El informe “Destrucción de Armas en Centroamérica y el Caribe” fue elaborado por la Red Centroamericana para la Construcción de la Paz y el Desarrollo Humano, y fue presentado esta semana en Nueva York durante una reunión de la ONU para revisar un programa contra el tráfico ilícito de armas pequeñas y ligeras.

La existencia de miles de armas legales e ilegales contribuyen a la “gran cantidad” de delitos contra la vida, sobre todo en el Triángulo Norte (Guatemala, El Salvador y Honduras) que reflejan altas tasas de homicidios: 13.129 muertes al cierre de 2017.

En El Salvador, en los últimos cinco años, se registraron 24.569 homicidios, de los cuales el 80% fue cometido con un arma de fuego. La mayoría de las víctimas fueron hombres jóvenes entre 15 a 29 años, reseña el estudio, citando cifras oficiales.

Dina Martínez, investigadora de Fespad, declaró a la AFP que la importancia de la custodia de los artefactos decomisadas es “evitar la sustracción de armas y que se trasladen al mercado ilegal”.

En El Salvador se recuerda el robo de cuatro ametralladoras M-60 de una bodega del cuartel de Caballería, las cuales fueron a parar a las pandillas a mediados de 2014. Las ametralladoras fueron recuperadas por la Policía en 2015.

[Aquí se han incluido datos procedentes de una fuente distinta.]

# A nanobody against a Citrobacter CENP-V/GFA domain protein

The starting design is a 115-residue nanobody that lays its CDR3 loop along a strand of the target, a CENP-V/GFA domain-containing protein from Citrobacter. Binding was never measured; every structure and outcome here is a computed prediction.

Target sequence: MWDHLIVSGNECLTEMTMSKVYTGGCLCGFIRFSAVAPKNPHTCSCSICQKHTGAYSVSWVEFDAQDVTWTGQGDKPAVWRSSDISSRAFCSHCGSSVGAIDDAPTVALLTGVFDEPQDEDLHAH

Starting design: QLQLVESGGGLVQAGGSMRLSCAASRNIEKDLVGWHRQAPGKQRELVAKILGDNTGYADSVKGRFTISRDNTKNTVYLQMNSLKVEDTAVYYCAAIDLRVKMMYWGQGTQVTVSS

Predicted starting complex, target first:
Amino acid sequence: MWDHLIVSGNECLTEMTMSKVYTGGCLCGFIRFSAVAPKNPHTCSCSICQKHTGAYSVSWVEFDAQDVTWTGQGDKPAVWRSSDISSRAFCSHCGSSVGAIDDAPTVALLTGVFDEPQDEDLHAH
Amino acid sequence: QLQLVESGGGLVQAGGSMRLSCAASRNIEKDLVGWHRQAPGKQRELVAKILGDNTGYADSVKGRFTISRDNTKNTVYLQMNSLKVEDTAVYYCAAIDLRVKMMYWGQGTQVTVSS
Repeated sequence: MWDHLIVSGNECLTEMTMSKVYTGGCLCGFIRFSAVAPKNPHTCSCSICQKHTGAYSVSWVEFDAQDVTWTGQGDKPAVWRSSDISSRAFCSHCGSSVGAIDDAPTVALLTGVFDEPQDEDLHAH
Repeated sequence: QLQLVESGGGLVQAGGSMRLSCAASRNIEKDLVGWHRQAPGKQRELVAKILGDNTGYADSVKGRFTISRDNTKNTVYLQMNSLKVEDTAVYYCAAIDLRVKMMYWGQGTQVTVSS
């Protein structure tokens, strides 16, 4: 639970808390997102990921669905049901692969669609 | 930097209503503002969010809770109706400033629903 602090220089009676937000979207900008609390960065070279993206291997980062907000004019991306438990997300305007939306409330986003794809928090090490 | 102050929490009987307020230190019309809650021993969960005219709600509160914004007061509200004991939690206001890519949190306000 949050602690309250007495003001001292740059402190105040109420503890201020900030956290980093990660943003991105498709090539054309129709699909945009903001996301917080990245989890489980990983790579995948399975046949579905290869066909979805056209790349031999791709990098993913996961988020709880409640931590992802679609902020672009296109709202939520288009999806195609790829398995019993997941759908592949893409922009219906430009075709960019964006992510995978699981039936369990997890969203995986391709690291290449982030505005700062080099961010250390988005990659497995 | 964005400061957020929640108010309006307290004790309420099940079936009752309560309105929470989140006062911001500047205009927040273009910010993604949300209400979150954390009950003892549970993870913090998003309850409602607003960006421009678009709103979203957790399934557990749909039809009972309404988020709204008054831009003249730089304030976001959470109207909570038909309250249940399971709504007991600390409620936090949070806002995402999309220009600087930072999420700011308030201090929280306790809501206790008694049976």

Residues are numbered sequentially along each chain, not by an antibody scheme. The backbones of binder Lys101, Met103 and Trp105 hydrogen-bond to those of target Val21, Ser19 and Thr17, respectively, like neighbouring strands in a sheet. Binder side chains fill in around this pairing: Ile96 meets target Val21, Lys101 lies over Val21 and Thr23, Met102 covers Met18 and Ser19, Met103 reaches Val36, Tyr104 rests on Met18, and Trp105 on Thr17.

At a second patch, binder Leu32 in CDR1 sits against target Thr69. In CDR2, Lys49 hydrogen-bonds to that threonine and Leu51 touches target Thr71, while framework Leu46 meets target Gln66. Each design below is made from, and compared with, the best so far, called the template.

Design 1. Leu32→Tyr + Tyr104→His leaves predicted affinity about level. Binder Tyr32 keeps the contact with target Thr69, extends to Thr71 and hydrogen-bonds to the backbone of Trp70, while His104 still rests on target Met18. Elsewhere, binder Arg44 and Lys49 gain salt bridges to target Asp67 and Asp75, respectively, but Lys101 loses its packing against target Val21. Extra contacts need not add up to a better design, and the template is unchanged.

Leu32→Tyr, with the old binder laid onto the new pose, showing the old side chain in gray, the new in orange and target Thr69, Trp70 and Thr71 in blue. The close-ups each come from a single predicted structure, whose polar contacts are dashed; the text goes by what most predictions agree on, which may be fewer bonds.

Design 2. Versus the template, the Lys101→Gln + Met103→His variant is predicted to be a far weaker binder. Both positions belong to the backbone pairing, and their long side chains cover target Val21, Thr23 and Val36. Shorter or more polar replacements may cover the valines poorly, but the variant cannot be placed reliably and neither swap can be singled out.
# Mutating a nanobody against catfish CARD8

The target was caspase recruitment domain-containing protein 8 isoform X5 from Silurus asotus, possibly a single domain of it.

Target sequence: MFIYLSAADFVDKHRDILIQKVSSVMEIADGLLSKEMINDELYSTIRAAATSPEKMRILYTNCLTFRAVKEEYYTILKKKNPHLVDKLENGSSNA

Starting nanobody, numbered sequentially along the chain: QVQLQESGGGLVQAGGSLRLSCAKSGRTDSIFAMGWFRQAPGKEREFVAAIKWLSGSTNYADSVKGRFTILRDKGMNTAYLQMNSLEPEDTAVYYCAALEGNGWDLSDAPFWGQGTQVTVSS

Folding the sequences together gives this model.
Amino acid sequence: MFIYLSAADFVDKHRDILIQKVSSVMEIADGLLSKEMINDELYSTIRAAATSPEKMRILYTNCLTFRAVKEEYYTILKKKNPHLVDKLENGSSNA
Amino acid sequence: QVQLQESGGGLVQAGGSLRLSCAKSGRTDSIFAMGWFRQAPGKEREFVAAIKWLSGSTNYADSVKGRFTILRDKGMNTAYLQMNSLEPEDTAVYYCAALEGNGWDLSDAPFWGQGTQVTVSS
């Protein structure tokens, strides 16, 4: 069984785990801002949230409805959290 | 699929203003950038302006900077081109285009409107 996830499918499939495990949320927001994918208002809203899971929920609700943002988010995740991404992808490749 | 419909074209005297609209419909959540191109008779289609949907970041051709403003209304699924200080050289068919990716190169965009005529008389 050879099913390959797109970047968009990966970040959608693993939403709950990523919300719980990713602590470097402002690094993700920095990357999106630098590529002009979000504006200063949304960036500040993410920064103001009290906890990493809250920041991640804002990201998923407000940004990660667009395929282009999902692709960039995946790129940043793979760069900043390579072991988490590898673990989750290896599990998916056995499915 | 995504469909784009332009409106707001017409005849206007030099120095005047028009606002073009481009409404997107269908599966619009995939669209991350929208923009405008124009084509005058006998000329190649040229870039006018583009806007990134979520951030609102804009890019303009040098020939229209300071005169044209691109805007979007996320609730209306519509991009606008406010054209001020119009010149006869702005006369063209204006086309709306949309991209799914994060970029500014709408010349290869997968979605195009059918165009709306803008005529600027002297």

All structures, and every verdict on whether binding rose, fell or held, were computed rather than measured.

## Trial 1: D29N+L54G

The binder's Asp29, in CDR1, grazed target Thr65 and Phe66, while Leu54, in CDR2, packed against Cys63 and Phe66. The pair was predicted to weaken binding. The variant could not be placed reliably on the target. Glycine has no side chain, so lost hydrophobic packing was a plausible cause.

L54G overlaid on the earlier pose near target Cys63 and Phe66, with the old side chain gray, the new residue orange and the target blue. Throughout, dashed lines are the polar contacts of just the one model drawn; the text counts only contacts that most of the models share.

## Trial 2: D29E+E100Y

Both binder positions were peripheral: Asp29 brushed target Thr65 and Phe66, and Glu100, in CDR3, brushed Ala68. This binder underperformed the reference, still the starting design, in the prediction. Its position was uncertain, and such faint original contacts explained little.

Las cantidades de armas incautadas varían de acuerdo a la situación delictual de cada país: Guatemala y El Salvador suman 62% de las incautaciones en la región.

Ente 2011 y 2016, Guatemala decomisó 27.000 armas, El Salvador 22.000, Honduras 13.000 y Costa Rica 5.221.

En la región circulan de forma legal alrededor de dos millones de armas, según el estudio.